她张开红唇,像吃冰淇淋一样,一口将那带着浓烈腥臊味和尿骚味的龟头含进了嘴里。

        她的舌头灵巧地在冠状沟处疯狂打转,吸吮声在这寂静的卧室里被无限放大。

        可是,老男人的恢复期显然比想象中长,即便阿彤把那根东西嗦得满是口水,它依然只是充血变大了一点,远达不到能够破开紧致小穴的硬度。

        “呼……哈啊……赵哥,还是不行……”女友急得满头大汗,她那条白内裤早已经兜不住从花心深处喷涌而出的爱液了,透明的淫水顺着大腿内侧滴答在床单上。

        阿彤决定豁出去,用她那张流水不止的骚屄,给老赵的肉棒按摩。

        双手胡乱地将那条湿透的白色内裤扯下并甩到床下。

        一个完美、白润的蜜桃臀伴随着完全裸露的粉色花唇,毫无遮掩地出现在了老赵的目光中。

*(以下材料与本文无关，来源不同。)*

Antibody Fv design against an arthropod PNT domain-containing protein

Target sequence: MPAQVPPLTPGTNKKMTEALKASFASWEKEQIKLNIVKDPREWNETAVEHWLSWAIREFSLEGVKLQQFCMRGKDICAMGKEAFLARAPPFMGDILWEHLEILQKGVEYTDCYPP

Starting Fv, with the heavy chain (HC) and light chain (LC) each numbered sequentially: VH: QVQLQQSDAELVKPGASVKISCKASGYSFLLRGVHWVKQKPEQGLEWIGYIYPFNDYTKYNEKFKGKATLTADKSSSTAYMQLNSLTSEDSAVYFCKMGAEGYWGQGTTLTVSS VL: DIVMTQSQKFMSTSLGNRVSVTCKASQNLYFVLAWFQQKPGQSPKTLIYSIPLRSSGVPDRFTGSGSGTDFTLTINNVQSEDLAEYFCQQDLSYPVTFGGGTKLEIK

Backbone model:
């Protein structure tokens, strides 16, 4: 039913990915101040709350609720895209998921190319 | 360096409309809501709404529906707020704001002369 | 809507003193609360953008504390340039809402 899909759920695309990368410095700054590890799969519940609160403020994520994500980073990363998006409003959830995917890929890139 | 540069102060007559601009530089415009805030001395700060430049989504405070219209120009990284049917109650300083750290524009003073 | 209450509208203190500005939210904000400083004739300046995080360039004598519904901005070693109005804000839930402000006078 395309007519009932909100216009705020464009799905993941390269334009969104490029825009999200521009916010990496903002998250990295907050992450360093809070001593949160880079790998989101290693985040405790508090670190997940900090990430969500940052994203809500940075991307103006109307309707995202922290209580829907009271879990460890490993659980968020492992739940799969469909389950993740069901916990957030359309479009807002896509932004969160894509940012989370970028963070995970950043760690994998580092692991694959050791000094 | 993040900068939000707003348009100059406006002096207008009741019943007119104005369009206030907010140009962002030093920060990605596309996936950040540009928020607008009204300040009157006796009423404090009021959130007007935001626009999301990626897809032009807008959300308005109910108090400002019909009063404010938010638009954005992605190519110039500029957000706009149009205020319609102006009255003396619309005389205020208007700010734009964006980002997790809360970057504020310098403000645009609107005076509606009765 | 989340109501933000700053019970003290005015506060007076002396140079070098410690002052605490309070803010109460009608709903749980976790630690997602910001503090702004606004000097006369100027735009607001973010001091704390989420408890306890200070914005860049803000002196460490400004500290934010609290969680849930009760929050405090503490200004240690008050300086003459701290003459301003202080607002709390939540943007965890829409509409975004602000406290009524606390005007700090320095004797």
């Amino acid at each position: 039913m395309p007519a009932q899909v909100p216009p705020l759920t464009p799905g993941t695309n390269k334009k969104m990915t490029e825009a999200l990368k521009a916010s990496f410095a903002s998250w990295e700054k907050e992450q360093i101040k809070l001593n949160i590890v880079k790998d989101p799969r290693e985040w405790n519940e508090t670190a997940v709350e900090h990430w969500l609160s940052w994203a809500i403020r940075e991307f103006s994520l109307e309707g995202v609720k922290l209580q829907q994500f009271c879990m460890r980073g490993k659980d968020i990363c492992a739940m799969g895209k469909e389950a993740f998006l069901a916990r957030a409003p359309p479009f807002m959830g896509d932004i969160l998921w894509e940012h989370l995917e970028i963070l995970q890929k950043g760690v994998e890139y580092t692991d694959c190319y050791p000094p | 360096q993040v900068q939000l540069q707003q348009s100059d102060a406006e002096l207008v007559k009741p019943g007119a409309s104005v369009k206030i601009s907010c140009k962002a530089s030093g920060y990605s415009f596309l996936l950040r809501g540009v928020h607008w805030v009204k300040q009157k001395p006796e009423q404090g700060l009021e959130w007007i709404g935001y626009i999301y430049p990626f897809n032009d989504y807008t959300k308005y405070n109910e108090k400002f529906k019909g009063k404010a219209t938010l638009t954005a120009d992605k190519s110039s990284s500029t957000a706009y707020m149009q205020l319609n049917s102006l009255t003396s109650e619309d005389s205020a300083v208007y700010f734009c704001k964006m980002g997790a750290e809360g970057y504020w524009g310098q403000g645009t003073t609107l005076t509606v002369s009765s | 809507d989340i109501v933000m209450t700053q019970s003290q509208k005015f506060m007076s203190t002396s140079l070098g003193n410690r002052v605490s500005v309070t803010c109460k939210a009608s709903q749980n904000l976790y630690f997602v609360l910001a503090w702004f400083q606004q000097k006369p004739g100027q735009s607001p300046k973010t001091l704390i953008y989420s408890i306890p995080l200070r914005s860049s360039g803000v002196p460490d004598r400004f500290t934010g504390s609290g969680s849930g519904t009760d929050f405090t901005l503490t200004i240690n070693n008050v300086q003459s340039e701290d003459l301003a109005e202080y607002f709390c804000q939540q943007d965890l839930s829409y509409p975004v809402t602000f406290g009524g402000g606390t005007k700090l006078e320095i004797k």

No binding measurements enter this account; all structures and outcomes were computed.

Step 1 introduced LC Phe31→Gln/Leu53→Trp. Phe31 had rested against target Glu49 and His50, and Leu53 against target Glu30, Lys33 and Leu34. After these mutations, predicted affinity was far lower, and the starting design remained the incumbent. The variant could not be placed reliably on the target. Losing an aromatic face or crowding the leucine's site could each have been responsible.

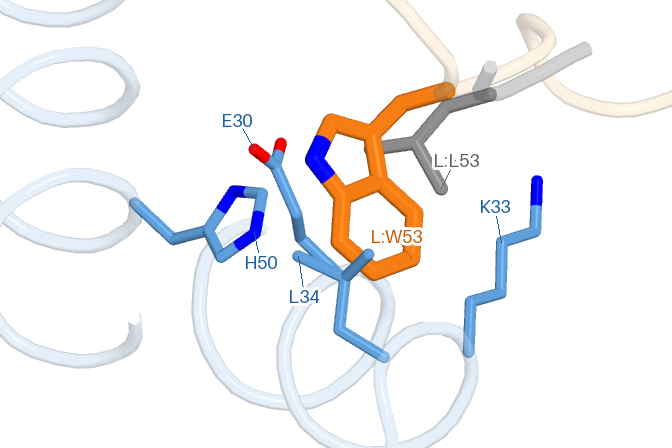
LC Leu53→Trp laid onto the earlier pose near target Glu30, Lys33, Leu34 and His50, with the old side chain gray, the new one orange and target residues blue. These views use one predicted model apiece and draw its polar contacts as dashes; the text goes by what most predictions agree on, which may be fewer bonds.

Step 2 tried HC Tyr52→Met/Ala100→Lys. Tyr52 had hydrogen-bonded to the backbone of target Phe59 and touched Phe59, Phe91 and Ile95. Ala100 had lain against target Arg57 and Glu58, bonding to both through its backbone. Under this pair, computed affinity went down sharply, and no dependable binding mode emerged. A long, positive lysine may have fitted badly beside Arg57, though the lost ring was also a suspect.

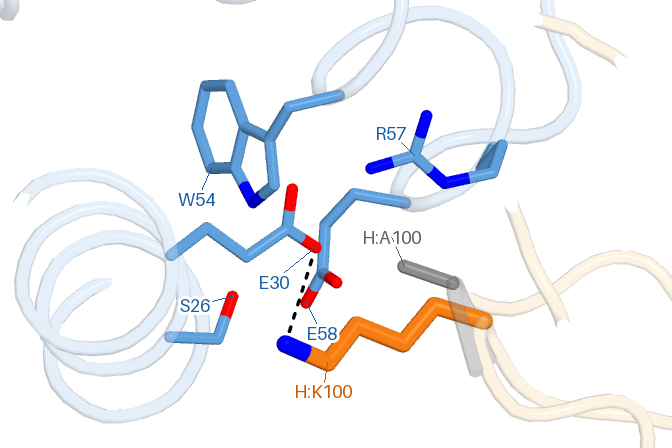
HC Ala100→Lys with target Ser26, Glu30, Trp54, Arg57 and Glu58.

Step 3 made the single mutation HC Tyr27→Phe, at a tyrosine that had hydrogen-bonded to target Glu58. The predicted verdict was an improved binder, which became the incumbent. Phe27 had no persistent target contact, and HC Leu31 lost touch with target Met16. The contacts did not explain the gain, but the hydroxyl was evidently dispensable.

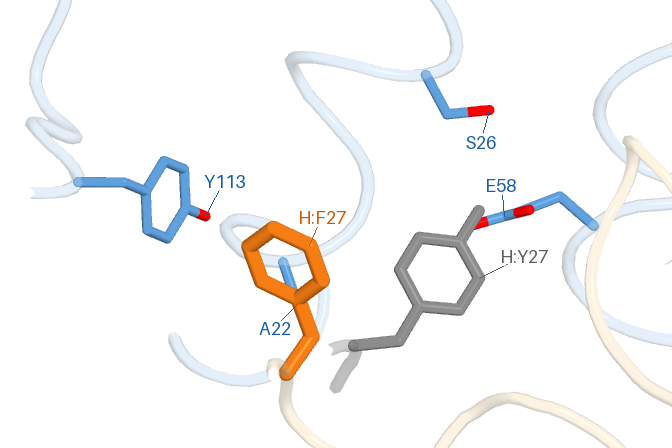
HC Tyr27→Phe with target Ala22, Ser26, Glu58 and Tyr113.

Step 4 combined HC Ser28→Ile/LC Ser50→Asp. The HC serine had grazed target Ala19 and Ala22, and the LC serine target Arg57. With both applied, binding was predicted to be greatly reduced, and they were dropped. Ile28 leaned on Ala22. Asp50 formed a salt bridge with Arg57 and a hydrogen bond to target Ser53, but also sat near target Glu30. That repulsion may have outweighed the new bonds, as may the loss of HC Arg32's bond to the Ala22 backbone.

        她跨开双腿,像蹲马步一样蹲在了老赵的胯部上方。

        那张常年被我爱抚的娇花,此刻因为发情而肿胀外翻着,内壁的嫩肉在空气中一张一合,大量的淫水直接滴落在了老赵那根半软的鸡巴上。

        “对,对对对!就是这样,往下坐一点,用你的骚肉蹭它!”老赵兴奋地大叫起来。